__Exercise instructions__: Your task is to return all of the records exactly, minus any images.
(Beginning of Records provided)
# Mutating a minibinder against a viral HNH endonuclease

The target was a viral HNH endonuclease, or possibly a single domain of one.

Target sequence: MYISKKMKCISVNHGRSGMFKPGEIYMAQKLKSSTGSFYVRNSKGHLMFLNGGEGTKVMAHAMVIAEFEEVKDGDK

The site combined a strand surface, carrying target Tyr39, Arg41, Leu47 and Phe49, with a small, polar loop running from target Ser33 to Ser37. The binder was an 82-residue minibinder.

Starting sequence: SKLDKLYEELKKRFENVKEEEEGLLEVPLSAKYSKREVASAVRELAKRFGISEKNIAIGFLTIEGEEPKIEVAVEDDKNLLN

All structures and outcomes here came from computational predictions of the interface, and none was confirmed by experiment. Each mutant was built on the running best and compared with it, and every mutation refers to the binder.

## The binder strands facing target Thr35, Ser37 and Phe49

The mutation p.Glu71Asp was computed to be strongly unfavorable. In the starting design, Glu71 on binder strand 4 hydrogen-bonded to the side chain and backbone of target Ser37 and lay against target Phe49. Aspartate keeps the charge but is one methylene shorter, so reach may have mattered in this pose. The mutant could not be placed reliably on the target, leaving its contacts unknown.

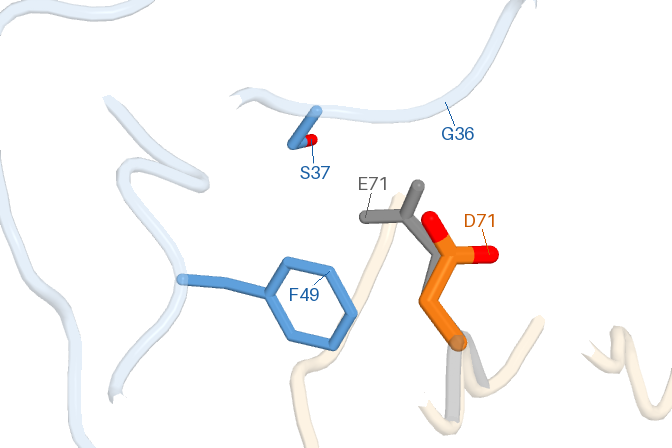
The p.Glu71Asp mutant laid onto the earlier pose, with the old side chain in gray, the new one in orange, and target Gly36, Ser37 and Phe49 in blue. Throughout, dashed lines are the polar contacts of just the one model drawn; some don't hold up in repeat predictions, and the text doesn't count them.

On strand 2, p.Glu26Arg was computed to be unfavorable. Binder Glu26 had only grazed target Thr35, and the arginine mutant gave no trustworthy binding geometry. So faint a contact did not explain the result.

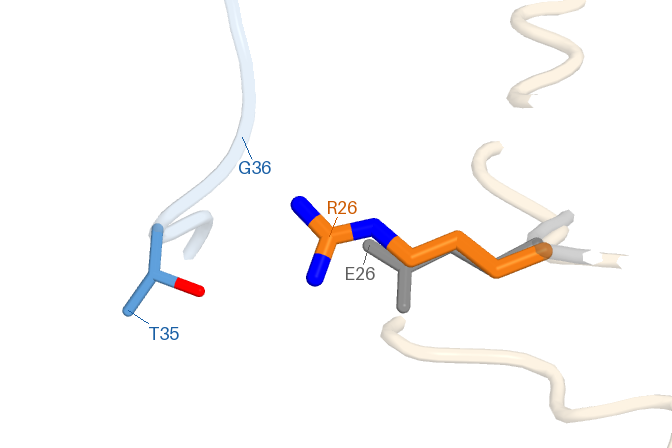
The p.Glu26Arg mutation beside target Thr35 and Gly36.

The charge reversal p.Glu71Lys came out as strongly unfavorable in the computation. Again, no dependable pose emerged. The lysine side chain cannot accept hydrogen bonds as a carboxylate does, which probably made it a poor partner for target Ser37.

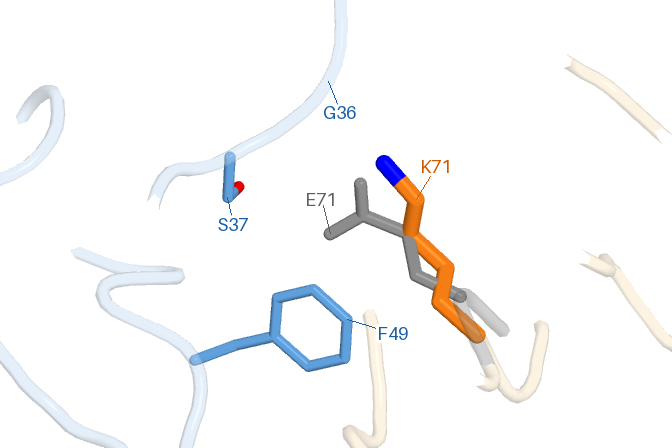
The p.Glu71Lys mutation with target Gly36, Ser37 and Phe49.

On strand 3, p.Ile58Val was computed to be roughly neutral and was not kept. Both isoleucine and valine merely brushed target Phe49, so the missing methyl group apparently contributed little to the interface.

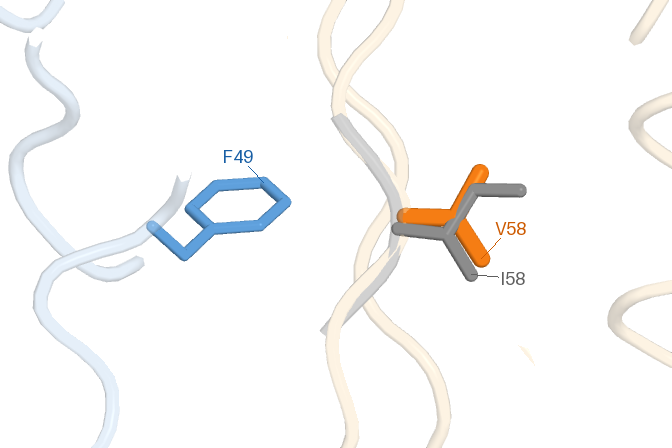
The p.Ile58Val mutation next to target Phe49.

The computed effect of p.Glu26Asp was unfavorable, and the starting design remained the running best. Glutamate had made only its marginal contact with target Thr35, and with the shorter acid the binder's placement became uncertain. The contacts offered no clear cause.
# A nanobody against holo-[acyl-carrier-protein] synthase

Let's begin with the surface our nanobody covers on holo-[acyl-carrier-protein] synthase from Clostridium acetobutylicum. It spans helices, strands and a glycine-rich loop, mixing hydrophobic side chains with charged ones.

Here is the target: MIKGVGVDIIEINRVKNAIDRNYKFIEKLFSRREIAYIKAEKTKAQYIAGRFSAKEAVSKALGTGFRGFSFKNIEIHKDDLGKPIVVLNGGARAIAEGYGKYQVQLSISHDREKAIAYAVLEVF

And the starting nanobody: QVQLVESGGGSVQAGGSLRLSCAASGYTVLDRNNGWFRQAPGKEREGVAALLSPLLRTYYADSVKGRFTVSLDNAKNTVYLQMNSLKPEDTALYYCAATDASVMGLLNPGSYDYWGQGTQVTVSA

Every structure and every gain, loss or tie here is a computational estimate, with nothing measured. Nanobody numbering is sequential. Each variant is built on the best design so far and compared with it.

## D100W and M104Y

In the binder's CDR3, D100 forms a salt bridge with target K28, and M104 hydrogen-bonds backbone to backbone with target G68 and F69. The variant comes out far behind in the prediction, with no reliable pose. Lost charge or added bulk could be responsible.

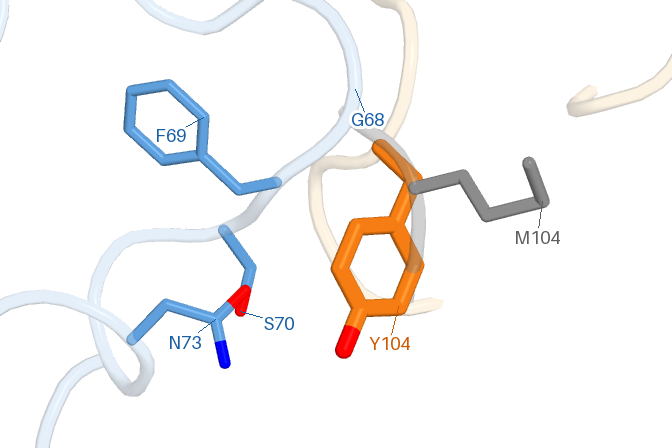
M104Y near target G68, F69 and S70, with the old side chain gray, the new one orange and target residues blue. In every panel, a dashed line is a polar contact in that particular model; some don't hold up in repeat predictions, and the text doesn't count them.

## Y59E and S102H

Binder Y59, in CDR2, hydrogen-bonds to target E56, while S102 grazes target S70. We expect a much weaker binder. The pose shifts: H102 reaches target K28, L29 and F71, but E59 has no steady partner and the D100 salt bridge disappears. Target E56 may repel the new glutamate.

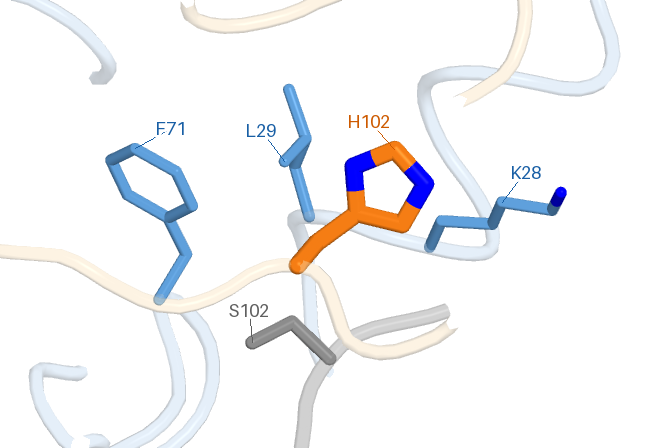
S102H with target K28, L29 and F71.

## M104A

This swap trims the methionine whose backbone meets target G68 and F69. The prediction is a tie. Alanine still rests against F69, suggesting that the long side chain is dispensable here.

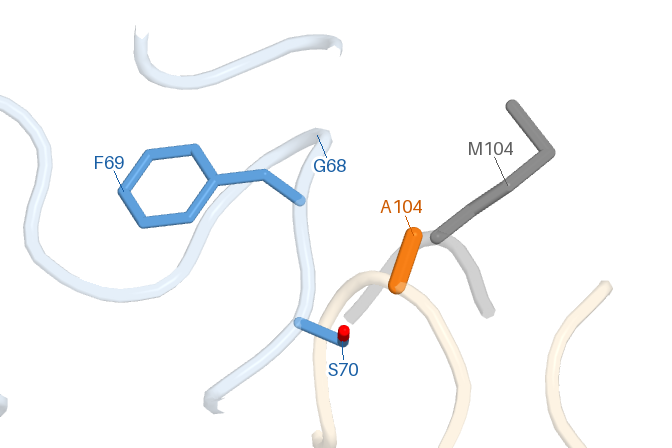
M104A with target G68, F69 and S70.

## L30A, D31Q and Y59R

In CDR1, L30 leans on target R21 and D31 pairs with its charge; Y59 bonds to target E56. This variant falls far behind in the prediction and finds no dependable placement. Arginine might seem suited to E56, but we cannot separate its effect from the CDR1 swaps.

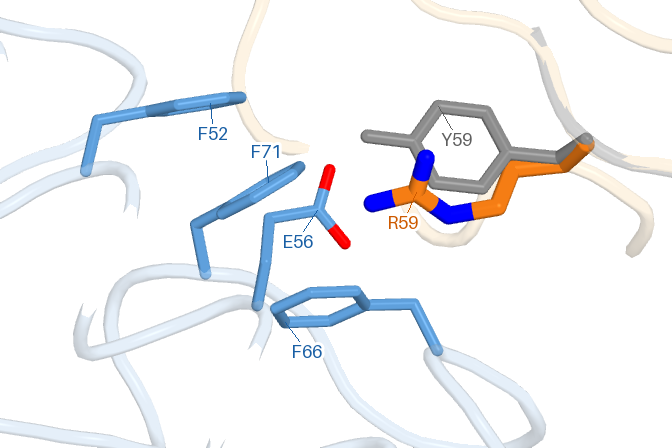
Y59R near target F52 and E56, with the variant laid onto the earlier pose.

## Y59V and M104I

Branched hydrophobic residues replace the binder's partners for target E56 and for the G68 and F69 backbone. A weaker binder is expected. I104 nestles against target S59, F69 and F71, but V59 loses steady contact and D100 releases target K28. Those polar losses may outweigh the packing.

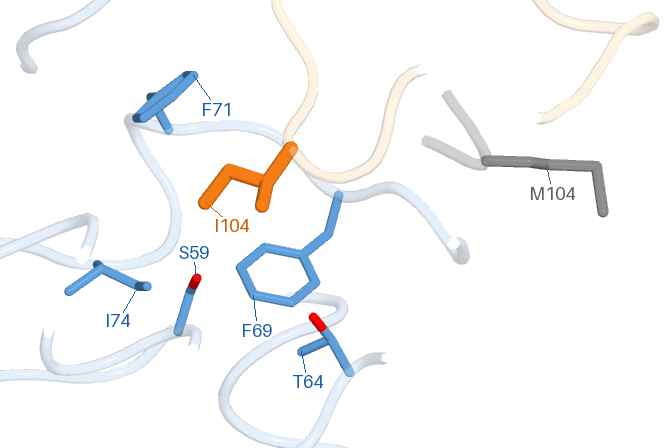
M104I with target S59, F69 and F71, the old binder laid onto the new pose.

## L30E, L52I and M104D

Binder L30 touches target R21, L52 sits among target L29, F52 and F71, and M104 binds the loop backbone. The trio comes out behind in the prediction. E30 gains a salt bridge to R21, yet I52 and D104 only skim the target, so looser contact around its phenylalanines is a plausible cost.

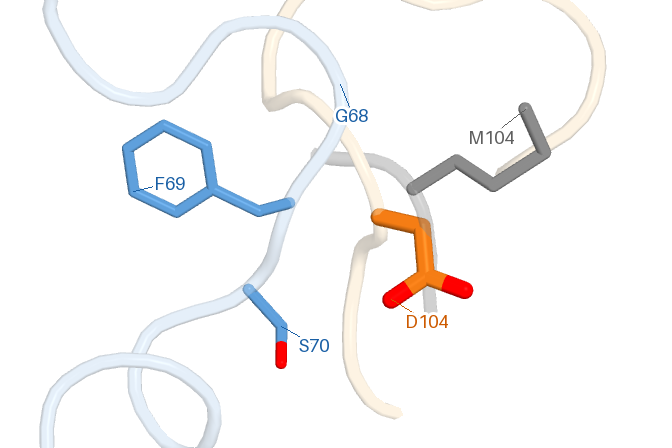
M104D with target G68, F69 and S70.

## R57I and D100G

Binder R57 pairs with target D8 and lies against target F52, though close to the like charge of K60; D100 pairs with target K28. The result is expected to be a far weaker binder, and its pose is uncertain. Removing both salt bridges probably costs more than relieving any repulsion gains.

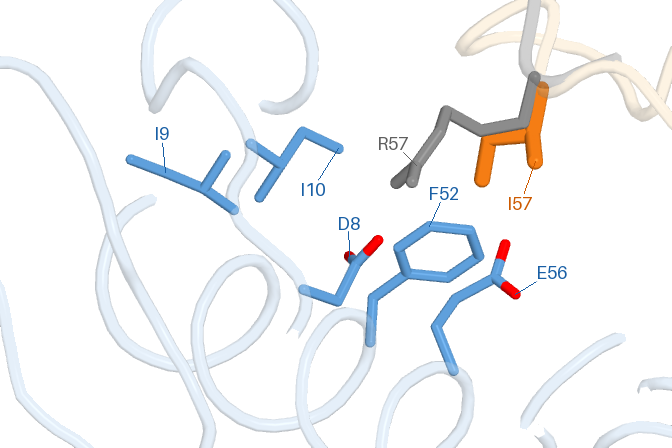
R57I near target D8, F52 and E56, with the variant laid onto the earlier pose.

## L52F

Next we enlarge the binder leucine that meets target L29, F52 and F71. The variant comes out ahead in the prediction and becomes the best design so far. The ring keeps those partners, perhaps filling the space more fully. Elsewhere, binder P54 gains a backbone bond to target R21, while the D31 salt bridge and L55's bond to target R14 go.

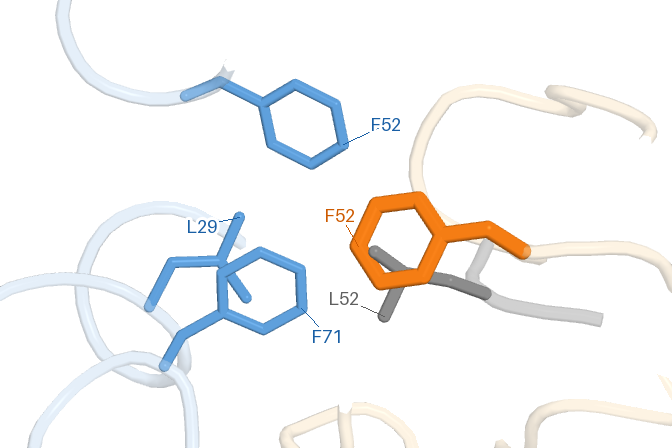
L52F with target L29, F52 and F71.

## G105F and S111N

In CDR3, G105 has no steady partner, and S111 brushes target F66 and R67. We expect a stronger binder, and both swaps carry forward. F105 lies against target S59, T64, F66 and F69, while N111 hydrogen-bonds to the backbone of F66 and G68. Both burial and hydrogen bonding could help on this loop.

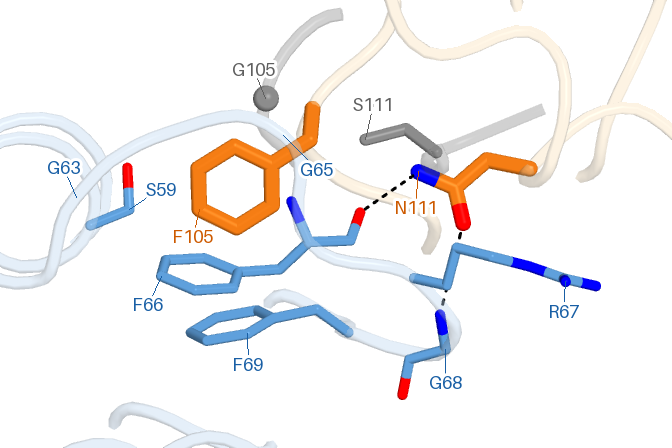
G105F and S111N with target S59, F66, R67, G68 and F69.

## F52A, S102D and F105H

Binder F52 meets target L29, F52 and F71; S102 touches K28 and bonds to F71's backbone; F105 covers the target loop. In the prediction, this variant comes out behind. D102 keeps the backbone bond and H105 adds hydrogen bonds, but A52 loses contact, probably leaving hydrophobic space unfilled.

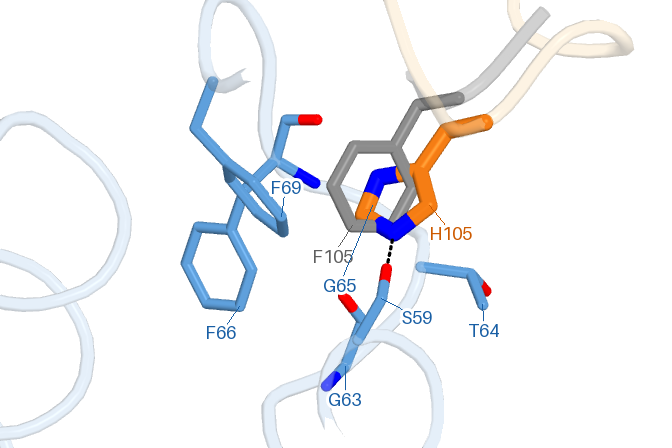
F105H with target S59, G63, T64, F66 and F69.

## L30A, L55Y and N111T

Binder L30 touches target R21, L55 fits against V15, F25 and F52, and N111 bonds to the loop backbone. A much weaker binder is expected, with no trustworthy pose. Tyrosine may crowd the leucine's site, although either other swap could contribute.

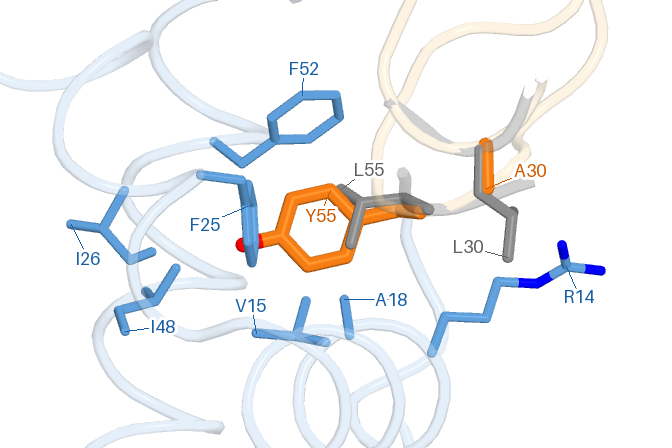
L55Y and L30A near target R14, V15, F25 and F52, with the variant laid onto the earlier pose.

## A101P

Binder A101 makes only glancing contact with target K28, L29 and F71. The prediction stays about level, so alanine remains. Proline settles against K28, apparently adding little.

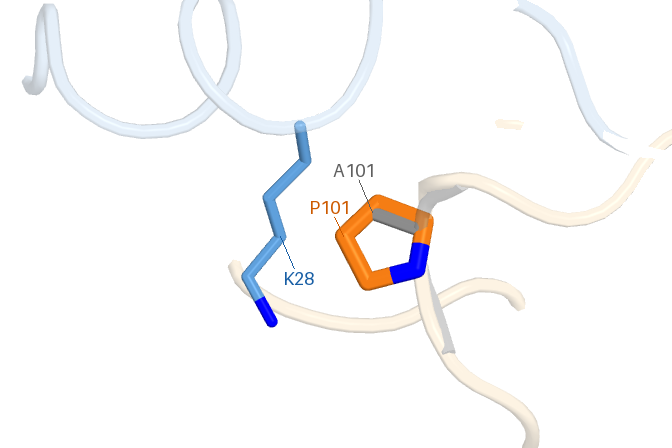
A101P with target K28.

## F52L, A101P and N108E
(End of Records provided)
__Expected output__:
# Mutating a minibinder against a viral HNH endonuclease

The target was a viral HNH endonuclease, or possibly a single domain of one.

Target sequence: MYISKKMKCISVNHGRSGMFKPGEIYMAQKLKSSTGSFYVRNSKGHLMFLNGGEGTKVMAHAMVIAEFEEVKDGDK

The site combined a strand surface, carrying target Tyr39, Arg41, Leu47 and Phe49, with a small, polar loop running from target Ser33 to Ser37. The binder was an 82-residue minibinder.

Starting sequence: SKLDKLYEELKKRFENVKEEEEGLLEVPLSAKYSKREVASAVRELAKRFGISEKNIAIGFLTIEGEEPKIEVAVEDDKNLLN

All structures and outcomes here came from computational predictions of the interface, and none was confirmed by experiment. Each mutant was built on the running best and compared with it, and every mutation refers to the binder.

## The binder strands facing target Thr35, Ser37 and Phe49

The mutation p.Glu71Asp was computed to be strongly unfavorable. In the starting design, Glu71 on binder strand 4 hydrogen-bonded to the side chain and backbone of target Ser37 and lay against target Phe49. Aspartate keeps the charge but is one methylene shorter, so reach may have mattered in this pose. The mutant could not be placed reliably on the target, leaving its contacts unknown.

The p.Glu71Asp mutant laid onto the earlier pose, with the old side chain in gray, the new one in orange, and target Gly36, Ser37 and Phe49 in blue. Throughout, dashed lines are the polar contacts of just the one model drawn; some don't hold up in repeat predictions, and the text doesn't count them.

On strand 2, p.Glu26Arg was computed to be unfavorable. Binder Glu26 had only grazed target Thr35, and the arginine mutant gave no trustworthy binding geometry. So faint a contact did not explain the result.

The p.Glu26Arg mutation beside target Thr35 and Gly36.

The charge reversal p.Glu71Lys came out as strongly unfavorable in the computation. Again, no dependable pose emerged. The lysine side chain cannot accept hydrogen bonds as a carboxylate does, which probably made it a poor partner for target Ser37.

The p.Glu71Lys mutation with target Gly36, Ser37 and Phe49.

On strand 3, p.Ile58Val was computed to be roughly neutral and was not kept. Both isoleucine and valine merely brushed target Phe49, so the missing methyl group apparently contributed little to the interface.

The p.Ile58Val mutation next to target Phe49.

The computed effect of p.Glu26Asp was unfavorable, and the starting design remained the running best. Glutamate had made only its marginal contact with target Thr35, and with the shorter acid the binder's placement became uncertain. The contacts offered no clear cause.
# A nanobody against holo-[acyl-carrier-protein] synthase

Let's begin with the surface our nanobody covers on holo-[acyl-carrier-protein] synthase from Clostridium acetobutylicum. It spans helices, strands and a glycine-rich loop, mixing hydrophobic side chains with charged ones.

Here is the target: MIKGVGVDIIEINRVKNAIDRNYKFIEKLFSRREIAYIKAEKTKAQYIAGRFSAKEAVSKALGTGFRGFSFKNIEIHKDDLGKPIVVLNGGARAIAEGYGKYQVQLSISHDREKAIAYAVLEVF

And the starting nanobody: QVQLVESGGGSVQAGGSLRLSCAASGYTVLDRNNGWFRQAPGKEREGVAALLSPLLRTYYADSVKGRFTVSLDNAKNTVYLQMNSLKPEDTALYYCAATDASVMGLLNPGSYDYWGQGTQVTVSA

Every structure and every gain, loss or tie here is a computational estimate, with nothing measured. Nanobody numbering is sequential. Each variant is built on the best design so far and compared with it.

## D100W and M104Y

In the binder's CDR3, D100 forms a salt bridge with target K28, and M104 hydrogen-bonds backbone to backbone with target G68 and F69. The variant comes out far behind in the prediction, with no reliable pose. Lost charge or added bulk could be responsible.

M104Y near target G68, F69 and S70, with the old side chain gray, the new one orange and target residues blue. In every panel, a dashed line is a polar contact in that particular model; some don't hold up in repeat predictions, and the text doesn't count them.

## Y59E and S102H

Binder Y59, in CDR2, hydrogen-bonds to target E56, while S102 grazes target S70. We expect a much weaker binder. The pose shifts: H102 reaches target K28, L29 and F71, but E59 has no steady partner and the D100 salt bridge disappears. Target E56 may repel the new glutamate.

S102H with target K28, L29 and F71.

## M104A

This swap trims the methionine whose backbone meets target G68 and F69. The prediction is a tie. Alanine still rests against F69, suggesting that the long side chain is dispensable here.

M104A with target G68, F69 and S70.

## L30A, D31Q and Y59R

In CDR1, L30 leans on target R21 and D31 pairs with its charge; Y59 bonds to target E56. This variant falls far behind in the prediction and finds no dependable placement. Arginine might seem suited to E56, but we cannot separate its effect from the CDR1 swaps.

Y59R near target F52 and E56, with the variant laid onto the earlier pose.

## Y59V and M104I

Branched hydrophobic residues replace the binder's partners for target E56 and for the G68 and F69 backbone. A weaker binder is expected. I104 nestles against target S59, F69 and F71, but V59 loses steady contact and D100 releases target K28. Those polar losses may outweigh the packing.

M104I with target S59, F69 and F71, the old binder laid onto the new pose.

## L30E, L52I and M104D

Binder L30 touches target R21, L52 sits among target L29, F52 and F71, and M104 binds the loop backbone. The trio comes out behind in the prediction. E30 gains a salt bridge to R21, yet I52 and D104 only skim the target, so looser contact around its phenylalanines is a plausible cost.

M104D with target G68, F69 and S70.

## R57I and D100G

Binder R57 pairs with target D8 and lies against target F52, though close to the like charge of K60; D100 pairs with target K28. The result is expected to be a far weaker binder, and its pose is uncertain. Removing both salt bridges probably costs more than relieving any repulsion gains.

R57I near target D8, F52 and E56, with the variant laid onto the earlier pose.

## L52F

Next we enlarge the binder leucine that meets target L29, F52 and F71. The variant comes out ahead in the prediction and becomes the best design so far. The ring keeps those partners, perhaps filling the space more fully. Elsewhere, binder P54 gains a backbone bond to target R21, while the D31 salt bridge and L55's bond to target R14 go.

L52F with target L29, F52 and F71.

## G105F and S111N

In CDR3, G105 has no steady partner, and S111 brushes target F66 and R67. We expect a stronger binder, and both swaps carry forward. F105 lies against target S59, T64, F66 and F69, while N111 hydrogen-bonds to the backbone of F66 and G68. Both burial and hydrogen bonding could help on this loop.

G105F and S111N with target S59, F66, R67, G68 and F69.

## F52A, S102D and F105H

Binder F52 meets target L29, F52 and F71; S102 touches K28 and bonds to F71's backbone; F105 covers the target loop. In the prediction, this variant comes out behind. D102 keeps the backbone bond and H105 adds hydrogen bonds, but A52 loses contact, probably leaving hydrophobic space unfilled.

F105H with target S59, G63, T64, F66 and F69.

## L30A, L55Y and N111T

Binder L30 touches target R21, L55 fits against V15, F25 and F52, and N111 bonds to the loop backbone. A much weaker binder is expected, with no trustworthy pose. Tyrosine may crowd the leucine's site, although either other swap could contribute.

L55Y and L30A near target R14, V15, F25 and F52, with the variant laid onto the earlier pose.

## A101P

Binder A101 makes only glancing contact with target K28, L29 and F71. The prediction stays about level, so alanine remains. Proline settles against K28, apparently adding little.

A101P with target K28.

## F52L, A101P and N108E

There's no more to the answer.